R.I.C. Electronic Communication Services hat trotz eines Fehlbetrags in Millionenhöhe ein positives Fazit für sein erstes Geschäftsjahr gezogen: Alle operativen Ziele seien schneller erreicht worden als geplant. Der Zentralumsatz beläuft sich auf 1,452 Milliarden Euro.

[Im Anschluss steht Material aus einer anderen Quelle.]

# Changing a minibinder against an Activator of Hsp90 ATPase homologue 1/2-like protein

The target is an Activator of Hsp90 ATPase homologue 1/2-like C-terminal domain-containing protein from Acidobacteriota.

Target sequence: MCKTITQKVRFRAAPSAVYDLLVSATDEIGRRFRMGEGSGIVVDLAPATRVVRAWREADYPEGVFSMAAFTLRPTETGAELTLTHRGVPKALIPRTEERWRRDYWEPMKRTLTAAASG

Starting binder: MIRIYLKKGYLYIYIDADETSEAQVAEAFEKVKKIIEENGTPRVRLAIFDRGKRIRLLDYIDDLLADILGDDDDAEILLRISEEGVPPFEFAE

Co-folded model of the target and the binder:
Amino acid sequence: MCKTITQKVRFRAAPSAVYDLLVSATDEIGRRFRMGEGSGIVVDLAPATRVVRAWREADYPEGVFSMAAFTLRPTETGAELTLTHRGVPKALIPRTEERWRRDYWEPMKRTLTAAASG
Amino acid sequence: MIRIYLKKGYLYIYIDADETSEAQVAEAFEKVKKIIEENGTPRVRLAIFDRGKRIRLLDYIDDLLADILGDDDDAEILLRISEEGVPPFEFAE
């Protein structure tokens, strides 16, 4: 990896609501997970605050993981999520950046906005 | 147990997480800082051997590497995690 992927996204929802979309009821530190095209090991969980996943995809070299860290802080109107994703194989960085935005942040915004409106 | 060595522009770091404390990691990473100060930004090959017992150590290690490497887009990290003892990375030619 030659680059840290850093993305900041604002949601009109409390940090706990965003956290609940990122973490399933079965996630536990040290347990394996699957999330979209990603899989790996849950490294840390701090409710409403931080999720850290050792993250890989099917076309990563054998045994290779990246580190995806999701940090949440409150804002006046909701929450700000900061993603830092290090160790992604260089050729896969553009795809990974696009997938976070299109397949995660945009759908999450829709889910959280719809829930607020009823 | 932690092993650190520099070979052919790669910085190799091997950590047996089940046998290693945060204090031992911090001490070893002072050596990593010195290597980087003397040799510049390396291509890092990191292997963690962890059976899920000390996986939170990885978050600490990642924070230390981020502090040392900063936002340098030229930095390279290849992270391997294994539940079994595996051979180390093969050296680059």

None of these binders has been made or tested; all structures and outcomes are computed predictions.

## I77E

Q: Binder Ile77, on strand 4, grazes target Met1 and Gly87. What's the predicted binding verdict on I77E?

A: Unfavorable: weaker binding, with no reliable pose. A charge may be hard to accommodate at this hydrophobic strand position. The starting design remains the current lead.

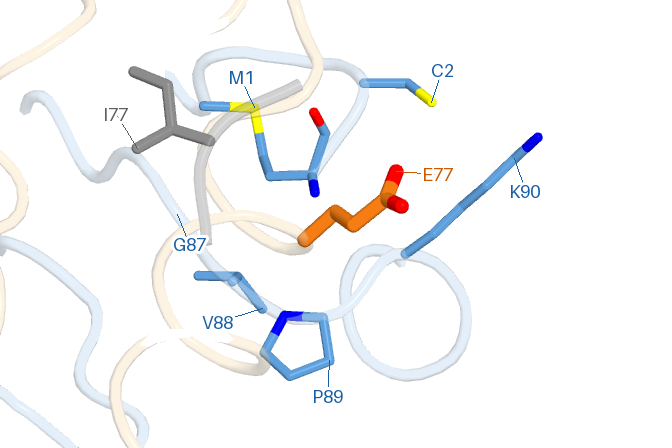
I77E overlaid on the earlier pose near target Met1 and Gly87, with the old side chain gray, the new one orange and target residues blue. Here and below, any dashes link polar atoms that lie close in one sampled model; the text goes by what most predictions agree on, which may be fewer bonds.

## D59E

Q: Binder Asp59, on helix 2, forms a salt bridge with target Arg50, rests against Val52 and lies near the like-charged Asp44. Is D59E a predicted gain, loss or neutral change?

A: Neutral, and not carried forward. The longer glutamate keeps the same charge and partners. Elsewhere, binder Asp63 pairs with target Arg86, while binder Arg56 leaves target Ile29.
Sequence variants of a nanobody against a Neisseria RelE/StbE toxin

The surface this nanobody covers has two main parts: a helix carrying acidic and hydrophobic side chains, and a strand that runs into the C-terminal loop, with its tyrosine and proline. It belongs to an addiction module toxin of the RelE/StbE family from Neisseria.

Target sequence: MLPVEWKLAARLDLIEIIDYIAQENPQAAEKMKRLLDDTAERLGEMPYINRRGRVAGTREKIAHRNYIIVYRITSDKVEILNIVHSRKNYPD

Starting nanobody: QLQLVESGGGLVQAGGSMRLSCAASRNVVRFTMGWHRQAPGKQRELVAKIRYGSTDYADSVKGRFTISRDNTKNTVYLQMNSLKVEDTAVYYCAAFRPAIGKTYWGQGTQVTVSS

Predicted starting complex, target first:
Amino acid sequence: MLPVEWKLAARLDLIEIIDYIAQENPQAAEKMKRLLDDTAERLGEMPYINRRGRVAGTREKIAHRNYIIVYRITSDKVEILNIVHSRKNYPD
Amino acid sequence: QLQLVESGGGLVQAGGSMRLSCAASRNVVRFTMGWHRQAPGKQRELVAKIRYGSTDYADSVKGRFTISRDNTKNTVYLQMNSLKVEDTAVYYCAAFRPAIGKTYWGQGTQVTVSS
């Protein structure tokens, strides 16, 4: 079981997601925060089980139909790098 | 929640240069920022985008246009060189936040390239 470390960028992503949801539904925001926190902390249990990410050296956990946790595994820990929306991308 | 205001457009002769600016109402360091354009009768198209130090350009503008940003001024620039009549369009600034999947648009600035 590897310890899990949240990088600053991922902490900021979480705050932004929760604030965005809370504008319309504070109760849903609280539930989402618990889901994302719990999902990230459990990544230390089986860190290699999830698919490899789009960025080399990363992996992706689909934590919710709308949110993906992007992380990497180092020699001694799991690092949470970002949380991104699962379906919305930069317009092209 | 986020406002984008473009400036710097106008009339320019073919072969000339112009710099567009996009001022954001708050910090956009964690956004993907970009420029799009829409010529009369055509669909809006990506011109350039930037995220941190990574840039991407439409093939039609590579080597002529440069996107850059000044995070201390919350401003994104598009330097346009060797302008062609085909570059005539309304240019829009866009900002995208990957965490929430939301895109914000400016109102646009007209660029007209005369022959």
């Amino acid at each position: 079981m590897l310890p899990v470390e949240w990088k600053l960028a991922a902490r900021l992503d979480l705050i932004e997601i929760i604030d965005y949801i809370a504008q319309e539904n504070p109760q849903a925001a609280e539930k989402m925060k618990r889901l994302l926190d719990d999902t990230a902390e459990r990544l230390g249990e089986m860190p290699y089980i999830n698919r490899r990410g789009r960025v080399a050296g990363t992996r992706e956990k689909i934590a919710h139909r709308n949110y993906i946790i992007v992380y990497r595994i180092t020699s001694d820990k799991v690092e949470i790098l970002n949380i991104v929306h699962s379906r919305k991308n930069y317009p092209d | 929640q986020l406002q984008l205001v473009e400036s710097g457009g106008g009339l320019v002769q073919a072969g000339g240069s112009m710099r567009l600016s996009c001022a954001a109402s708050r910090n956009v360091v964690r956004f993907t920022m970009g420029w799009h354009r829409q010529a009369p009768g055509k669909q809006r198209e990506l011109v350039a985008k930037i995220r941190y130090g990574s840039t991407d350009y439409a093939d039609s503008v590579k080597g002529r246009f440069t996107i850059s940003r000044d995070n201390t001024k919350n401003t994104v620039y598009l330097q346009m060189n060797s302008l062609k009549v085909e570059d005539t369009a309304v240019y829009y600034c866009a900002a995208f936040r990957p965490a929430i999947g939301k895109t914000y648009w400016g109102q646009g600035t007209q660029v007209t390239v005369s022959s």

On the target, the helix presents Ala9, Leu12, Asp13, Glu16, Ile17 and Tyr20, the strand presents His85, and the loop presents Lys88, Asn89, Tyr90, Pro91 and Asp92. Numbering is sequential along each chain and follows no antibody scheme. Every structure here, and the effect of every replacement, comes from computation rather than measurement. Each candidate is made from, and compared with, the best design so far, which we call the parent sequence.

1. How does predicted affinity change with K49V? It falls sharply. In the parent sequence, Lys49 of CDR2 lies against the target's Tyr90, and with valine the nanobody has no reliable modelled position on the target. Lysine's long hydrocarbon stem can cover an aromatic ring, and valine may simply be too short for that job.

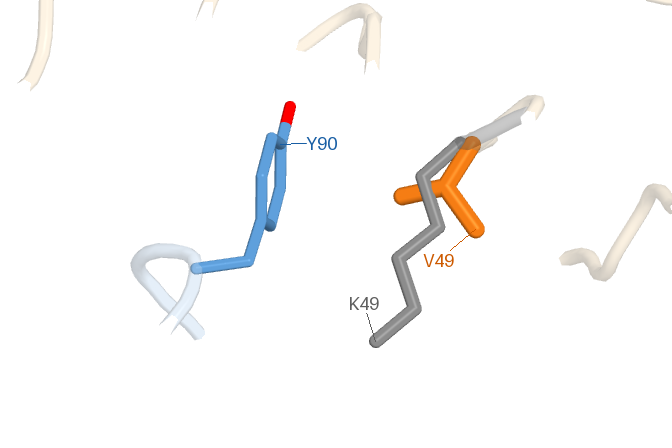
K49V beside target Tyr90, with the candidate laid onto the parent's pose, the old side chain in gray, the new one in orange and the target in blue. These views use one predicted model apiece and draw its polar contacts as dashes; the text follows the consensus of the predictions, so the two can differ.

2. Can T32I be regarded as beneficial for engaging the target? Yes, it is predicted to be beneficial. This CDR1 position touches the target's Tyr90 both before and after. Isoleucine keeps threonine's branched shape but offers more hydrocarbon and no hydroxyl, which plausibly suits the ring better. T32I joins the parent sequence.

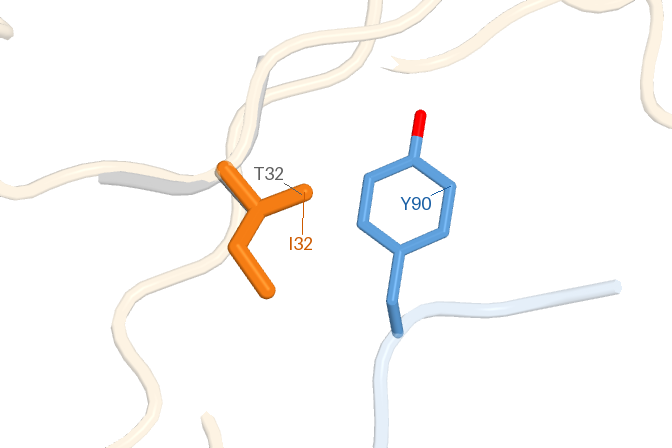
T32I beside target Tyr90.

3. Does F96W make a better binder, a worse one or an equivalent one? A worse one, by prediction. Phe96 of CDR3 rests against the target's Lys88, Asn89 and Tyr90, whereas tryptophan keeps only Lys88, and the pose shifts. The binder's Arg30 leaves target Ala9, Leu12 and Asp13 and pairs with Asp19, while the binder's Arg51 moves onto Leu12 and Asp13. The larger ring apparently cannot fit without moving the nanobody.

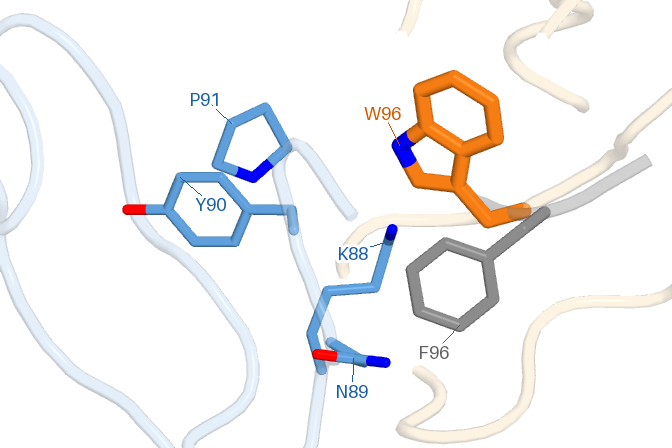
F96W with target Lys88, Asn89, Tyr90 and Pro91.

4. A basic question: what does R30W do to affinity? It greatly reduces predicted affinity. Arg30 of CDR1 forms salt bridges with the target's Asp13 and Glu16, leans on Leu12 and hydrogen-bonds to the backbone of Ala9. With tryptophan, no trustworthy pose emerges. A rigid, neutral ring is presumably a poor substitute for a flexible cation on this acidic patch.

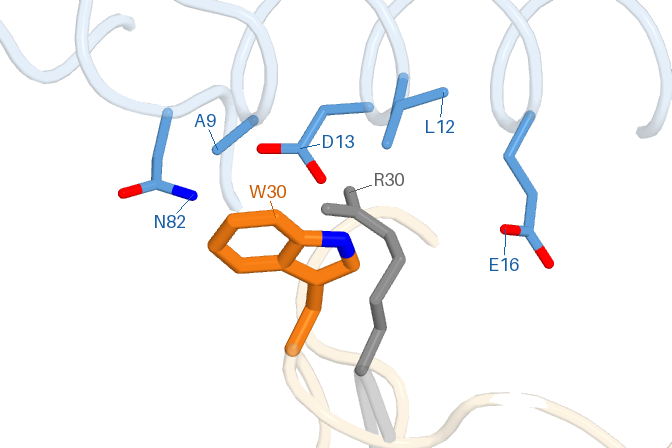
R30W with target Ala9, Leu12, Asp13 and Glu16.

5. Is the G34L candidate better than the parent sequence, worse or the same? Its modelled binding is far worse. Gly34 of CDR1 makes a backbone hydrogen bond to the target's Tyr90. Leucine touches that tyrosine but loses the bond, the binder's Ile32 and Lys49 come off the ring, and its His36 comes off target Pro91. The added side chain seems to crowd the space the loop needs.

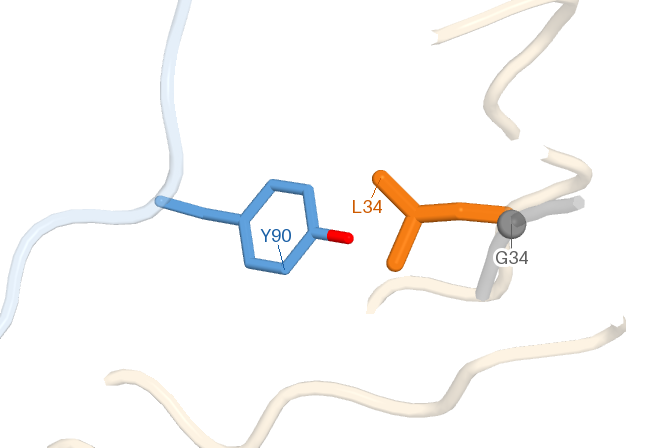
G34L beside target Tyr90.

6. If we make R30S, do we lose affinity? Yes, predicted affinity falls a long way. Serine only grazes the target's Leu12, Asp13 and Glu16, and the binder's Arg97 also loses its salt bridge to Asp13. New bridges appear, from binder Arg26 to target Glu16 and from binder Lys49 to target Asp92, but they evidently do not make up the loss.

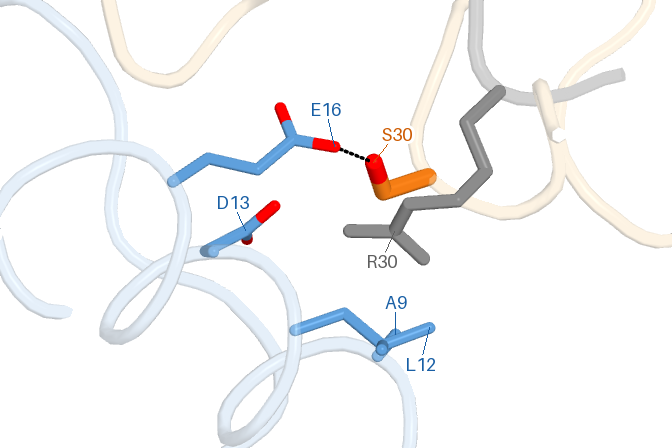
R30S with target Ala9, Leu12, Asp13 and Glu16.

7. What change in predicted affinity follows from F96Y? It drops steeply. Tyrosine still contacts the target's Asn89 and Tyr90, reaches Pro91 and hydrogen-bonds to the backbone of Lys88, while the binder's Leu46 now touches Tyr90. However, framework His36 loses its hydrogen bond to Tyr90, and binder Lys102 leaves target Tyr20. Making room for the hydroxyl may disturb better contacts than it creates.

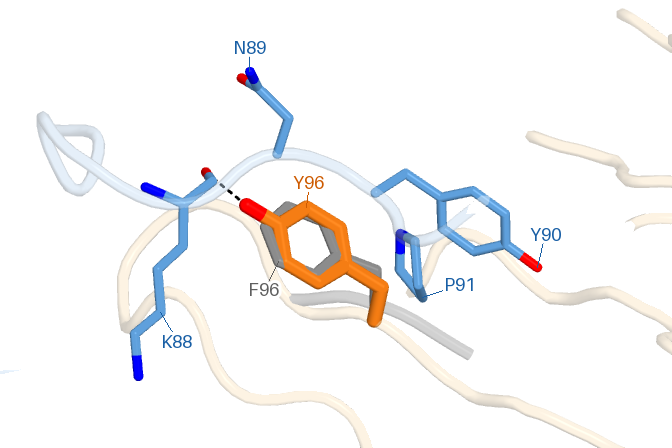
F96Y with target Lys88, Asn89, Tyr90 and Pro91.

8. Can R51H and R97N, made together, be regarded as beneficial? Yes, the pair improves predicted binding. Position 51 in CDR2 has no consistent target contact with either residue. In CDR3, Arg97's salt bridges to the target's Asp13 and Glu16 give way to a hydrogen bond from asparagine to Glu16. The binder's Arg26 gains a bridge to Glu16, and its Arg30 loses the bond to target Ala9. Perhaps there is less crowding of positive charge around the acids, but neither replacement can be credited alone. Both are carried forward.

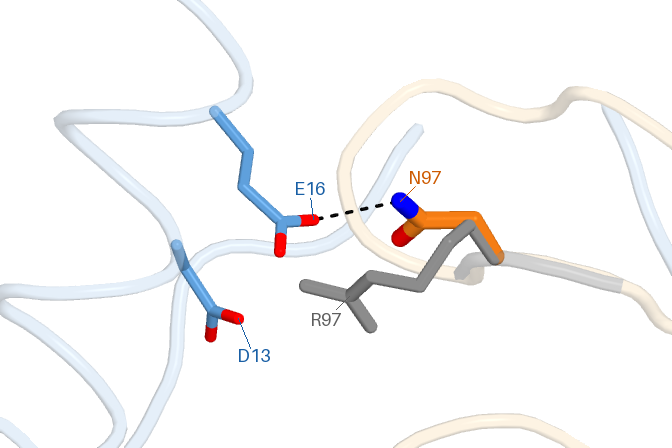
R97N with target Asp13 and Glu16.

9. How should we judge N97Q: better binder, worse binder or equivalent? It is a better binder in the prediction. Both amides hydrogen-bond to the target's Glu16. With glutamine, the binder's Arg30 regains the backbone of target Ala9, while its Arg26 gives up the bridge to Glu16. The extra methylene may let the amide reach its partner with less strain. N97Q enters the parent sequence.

R.I.C. Electronic Communication Services hat im Rahmen seines Kongresses in Nürnberg die Zahlen für das Geschäftsjahr 2001/2002 vorgelegt. Im ersten Jahr nach dem Zusammenschluss von und Interfunk musste die R.I.C. einen Fehlbetrag von 1,198 Millionen Euro ausweisen. Der Verlust resultiert jedoch aus Ingangsetzungs- und Einmalkosten, die durch den Zusammenschluss der beiden Kooperationen entstanden sind. Ohne diese Kosten wäre das Ergebnis positiv ausgefallen.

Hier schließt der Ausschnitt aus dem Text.